2.4. Fluorescence imaging of tissues

Pituitaries from mouse embryos or adult mice and gonads from adult mice were collected into and washed with cold PBS (pH 7.4). Gross images of pituitaries in PBS were visualized with green and red fluorescence emission filters using an epifluorescence microscope (Zeiss), digitally captured and merged.

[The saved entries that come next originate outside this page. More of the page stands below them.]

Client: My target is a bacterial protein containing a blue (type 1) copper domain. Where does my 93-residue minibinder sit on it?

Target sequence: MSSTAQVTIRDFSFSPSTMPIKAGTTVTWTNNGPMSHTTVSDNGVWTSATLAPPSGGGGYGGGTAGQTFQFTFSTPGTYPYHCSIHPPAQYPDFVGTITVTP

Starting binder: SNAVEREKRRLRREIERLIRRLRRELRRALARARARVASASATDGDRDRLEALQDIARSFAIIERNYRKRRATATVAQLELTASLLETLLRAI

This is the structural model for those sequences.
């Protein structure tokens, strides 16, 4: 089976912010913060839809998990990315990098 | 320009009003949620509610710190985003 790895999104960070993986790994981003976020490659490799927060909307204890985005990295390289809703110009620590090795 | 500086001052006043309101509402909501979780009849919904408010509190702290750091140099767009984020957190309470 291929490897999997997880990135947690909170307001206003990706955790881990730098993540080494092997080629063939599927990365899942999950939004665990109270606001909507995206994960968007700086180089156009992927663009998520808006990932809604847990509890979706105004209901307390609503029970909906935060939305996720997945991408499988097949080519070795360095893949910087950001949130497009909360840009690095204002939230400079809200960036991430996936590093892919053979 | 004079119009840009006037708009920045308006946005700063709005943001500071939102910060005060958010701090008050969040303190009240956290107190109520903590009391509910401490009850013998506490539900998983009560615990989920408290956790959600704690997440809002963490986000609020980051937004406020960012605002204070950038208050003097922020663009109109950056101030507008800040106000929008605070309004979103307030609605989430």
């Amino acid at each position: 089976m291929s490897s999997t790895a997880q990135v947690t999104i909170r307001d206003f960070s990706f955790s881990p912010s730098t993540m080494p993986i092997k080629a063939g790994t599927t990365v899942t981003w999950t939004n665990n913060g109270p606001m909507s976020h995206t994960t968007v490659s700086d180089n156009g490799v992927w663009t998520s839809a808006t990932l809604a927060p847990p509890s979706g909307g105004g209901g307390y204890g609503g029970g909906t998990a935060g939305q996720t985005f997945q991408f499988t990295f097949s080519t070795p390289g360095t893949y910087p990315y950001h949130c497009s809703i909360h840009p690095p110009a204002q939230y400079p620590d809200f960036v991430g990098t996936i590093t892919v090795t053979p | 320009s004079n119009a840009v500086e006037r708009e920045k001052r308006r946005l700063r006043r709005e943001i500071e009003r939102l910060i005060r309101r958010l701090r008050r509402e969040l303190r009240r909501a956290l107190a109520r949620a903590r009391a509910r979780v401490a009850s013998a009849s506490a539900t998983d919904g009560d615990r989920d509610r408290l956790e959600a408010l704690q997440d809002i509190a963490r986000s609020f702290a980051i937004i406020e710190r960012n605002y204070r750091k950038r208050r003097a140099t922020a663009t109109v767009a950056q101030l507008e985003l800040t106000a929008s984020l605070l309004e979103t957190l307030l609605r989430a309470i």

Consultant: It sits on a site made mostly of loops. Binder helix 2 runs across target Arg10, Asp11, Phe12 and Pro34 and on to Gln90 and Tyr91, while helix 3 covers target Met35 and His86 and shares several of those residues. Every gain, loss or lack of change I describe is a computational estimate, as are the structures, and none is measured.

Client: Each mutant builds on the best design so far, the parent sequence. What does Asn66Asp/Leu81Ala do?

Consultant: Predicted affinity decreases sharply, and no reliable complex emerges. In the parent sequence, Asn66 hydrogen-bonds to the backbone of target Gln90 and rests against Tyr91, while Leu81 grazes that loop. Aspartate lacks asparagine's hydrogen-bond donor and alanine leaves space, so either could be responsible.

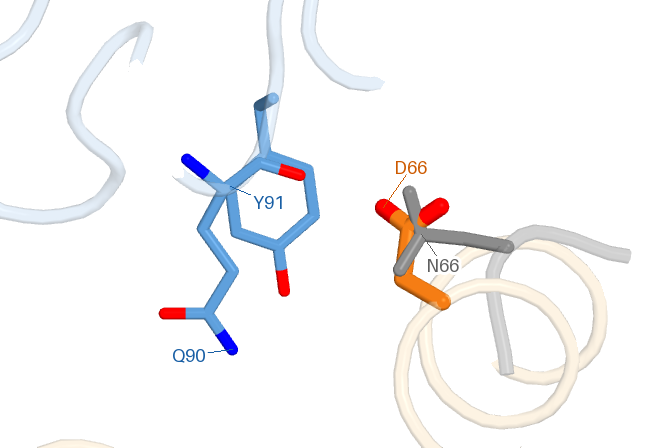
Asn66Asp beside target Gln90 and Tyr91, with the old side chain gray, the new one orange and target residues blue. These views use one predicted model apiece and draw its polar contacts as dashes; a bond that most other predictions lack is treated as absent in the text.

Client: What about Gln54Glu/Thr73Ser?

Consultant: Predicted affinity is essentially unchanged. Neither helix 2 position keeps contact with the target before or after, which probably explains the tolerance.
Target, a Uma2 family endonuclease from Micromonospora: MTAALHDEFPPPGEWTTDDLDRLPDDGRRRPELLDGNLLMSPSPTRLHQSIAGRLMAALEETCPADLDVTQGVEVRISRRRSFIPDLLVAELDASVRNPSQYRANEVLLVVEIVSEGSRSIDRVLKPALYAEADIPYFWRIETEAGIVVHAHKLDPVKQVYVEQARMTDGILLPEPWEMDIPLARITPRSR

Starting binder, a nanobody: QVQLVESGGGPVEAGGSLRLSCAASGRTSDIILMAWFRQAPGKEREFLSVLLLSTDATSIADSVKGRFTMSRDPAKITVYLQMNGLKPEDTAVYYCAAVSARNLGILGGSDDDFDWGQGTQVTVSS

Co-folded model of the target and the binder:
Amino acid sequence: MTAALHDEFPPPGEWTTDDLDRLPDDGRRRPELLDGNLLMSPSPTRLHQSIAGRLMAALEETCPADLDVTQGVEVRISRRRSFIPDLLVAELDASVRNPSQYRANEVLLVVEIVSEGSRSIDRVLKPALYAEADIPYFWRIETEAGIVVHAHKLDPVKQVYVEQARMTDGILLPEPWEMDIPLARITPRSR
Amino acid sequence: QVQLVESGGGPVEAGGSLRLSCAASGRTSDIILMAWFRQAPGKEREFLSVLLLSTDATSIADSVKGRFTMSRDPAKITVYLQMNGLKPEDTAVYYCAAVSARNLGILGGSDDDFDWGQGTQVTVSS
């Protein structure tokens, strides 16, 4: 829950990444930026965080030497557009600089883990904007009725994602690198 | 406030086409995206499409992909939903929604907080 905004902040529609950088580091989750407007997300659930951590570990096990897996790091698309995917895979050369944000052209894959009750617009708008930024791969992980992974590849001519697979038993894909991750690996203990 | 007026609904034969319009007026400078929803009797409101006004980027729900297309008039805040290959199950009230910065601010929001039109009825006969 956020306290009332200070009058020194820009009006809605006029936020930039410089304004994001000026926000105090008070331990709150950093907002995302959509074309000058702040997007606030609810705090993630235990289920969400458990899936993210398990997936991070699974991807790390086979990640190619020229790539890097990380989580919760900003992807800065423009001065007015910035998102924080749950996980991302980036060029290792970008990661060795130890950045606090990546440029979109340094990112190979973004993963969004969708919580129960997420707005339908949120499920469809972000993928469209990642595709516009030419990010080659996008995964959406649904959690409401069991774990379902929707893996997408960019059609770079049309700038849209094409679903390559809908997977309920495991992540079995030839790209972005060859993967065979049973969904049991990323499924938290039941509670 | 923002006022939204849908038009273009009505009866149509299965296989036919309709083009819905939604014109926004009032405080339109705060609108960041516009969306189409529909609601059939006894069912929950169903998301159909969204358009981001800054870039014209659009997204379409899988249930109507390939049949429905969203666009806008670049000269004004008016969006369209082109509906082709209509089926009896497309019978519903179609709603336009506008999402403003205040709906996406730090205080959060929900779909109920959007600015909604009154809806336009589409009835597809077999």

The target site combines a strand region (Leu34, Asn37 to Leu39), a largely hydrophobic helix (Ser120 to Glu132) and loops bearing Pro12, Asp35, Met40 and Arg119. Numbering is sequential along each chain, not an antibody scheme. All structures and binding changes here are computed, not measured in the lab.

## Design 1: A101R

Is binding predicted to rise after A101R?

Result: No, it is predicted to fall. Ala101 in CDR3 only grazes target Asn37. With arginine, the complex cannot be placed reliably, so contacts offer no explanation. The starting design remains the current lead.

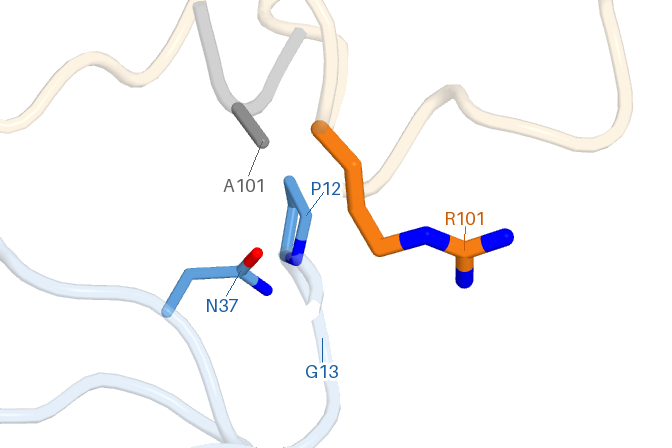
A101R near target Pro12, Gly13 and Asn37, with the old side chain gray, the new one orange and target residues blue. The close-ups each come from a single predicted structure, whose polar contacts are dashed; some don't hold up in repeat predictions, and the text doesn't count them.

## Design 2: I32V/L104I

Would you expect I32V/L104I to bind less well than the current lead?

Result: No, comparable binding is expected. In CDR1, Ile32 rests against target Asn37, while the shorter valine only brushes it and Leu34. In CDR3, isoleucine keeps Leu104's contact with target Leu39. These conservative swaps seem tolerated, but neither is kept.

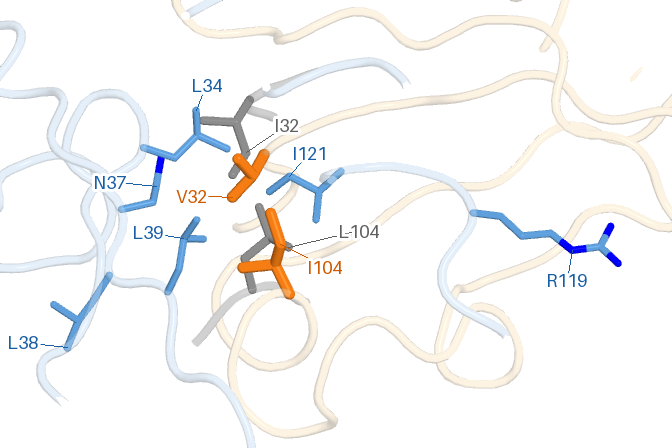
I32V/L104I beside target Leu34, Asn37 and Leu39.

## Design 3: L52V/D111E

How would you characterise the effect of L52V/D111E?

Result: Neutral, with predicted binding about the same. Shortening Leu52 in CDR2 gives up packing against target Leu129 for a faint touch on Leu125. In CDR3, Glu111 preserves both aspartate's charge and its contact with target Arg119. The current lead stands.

2.5. Purification of gonadotropes by fluorescence activated cell sorting

Pituitaries from adult mice were pooled, sliced into pieces using a sterile blade, and collagenase-dispersed at 37C as described (Wang et al., 2015). The final cell suspension was filtered through 100µm nylon cap containing tubes (Becton Dickinson) to remove cell clumps. An aliquot was checked for red/green fluorescence on an epifluorescence microscope (Zeiss) and the cells were subjected to FACS analysis using an AriaIIU flow sorter (Becton Dickinson). A UV laser set at 488nm was used to excite GFP protein. The GFP⁺ and GFP⁻ pools of cells were separately collected into RNAse-free tubes on ice, an aliquot checked for red/green fluorescence, the cell suspensions centrifuged at 3000 × g for 5 minutes at 4C and the cell pellet was used for total RNA isolation. Alternatively, FACS-sorted GFP⁺ and RFP⁺ cells were formalin-fixed at RT for 5’ and processed for immunofluorescence using antibodies against anterior pituitary cellspecific hormones as described below. When appropriate, bright field images were recorded. The percentages of GFP⁺-hormone⁺ and RFP⁺-hormone⁺ cells were calculated in each case.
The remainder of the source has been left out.